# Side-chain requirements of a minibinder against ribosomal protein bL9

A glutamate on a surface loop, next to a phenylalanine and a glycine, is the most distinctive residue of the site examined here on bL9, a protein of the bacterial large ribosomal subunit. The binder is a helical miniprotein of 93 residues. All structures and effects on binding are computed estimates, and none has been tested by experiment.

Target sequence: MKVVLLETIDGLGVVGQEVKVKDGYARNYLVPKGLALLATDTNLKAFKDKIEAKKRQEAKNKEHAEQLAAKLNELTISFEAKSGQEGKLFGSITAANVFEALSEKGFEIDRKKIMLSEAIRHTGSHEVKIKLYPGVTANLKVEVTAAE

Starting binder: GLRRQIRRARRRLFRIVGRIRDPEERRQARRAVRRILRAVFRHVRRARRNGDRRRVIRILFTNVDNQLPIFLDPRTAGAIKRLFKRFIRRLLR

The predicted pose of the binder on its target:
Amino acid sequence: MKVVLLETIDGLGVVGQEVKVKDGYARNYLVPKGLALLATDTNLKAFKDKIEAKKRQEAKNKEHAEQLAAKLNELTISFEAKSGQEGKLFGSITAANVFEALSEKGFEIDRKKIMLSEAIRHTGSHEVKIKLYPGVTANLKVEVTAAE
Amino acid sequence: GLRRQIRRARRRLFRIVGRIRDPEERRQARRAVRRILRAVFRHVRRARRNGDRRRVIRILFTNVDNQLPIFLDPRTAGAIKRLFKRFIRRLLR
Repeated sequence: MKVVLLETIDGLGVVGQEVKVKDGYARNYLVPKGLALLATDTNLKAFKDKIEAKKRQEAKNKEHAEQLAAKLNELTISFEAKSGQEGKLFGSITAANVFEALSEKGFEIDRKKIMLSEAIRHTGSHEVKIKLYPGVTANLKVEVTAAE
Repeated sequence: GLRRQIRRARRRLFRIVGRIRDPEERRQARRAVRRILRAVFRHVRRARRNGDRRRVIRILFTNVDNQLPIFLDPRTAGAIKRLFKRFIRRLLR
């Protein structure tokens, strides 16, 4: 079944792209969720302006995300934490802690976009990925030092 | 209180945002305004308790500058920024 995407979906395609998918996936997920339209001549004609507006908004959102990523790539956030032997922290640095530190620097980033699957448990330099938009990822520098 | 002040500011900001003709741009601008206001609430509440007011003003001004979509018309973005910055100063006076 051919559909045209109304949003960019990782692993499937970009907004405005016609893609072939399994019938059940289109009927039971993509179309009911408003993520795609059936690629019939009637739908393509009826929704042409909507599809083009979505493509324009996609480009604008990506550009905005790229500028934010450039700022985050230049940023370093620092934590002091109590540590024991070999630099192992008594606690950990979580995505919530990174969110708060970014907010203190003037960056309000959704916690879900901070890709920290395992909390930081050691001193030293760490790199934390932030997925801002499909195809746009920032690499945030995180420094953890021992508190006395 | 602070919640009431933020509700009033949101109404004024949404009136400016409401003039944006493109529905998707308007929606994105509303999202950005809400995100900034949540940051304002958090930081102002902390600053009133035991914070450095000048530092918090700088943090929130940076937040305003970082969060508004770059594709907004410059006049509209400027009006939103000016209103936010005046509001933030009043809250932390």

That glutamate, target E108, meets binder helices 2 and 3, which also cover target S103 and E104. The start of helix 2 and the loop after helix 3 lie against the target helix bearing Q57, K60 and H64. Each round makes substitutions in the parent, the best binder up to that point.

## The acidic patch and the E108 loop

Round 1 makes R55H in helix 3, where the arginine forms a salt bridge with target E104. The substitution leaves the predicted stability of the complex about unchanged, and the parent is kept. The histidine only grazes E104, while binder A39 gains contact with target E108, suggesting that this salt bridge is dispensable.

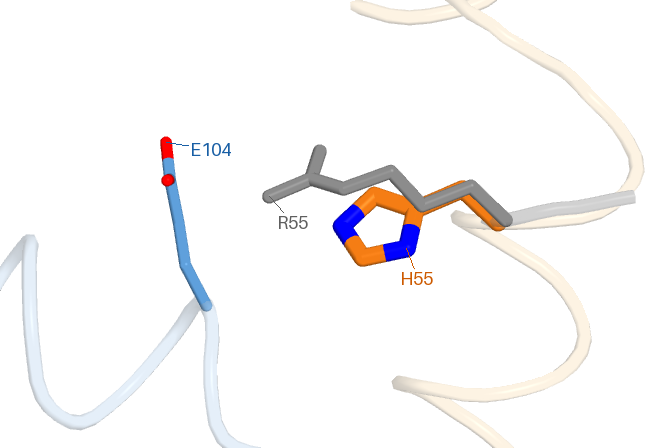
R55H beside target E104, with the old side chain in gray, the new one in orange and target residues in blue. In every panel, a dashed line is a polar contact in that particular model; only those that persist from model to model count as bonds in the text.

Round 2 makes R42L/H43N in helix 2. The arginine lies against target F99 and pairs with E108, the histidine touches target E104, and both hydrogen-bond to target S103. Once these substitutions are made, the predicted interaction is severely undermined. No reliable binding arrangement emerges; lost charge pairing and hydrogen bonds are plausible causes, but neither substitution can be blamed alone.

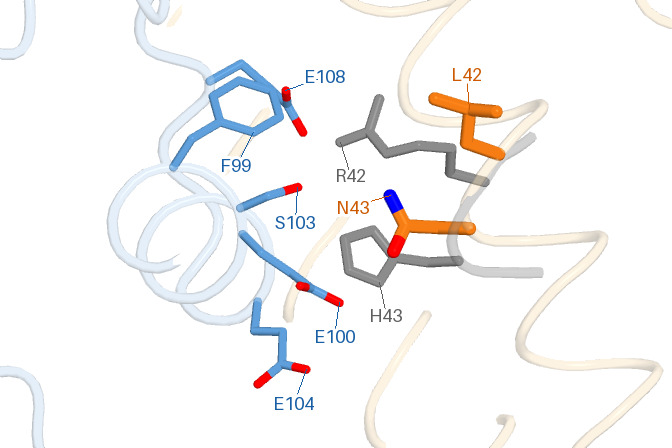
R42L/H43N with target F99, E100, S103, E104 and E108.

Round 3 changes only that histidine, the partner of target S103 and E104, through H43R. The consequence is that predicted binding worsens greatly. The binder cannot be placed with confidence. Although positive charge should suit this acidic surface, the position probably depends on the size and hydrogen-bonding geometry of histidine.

------------------------

What is needed: Give only the number of lines in the entries above that hold the string "loop".

Result: 3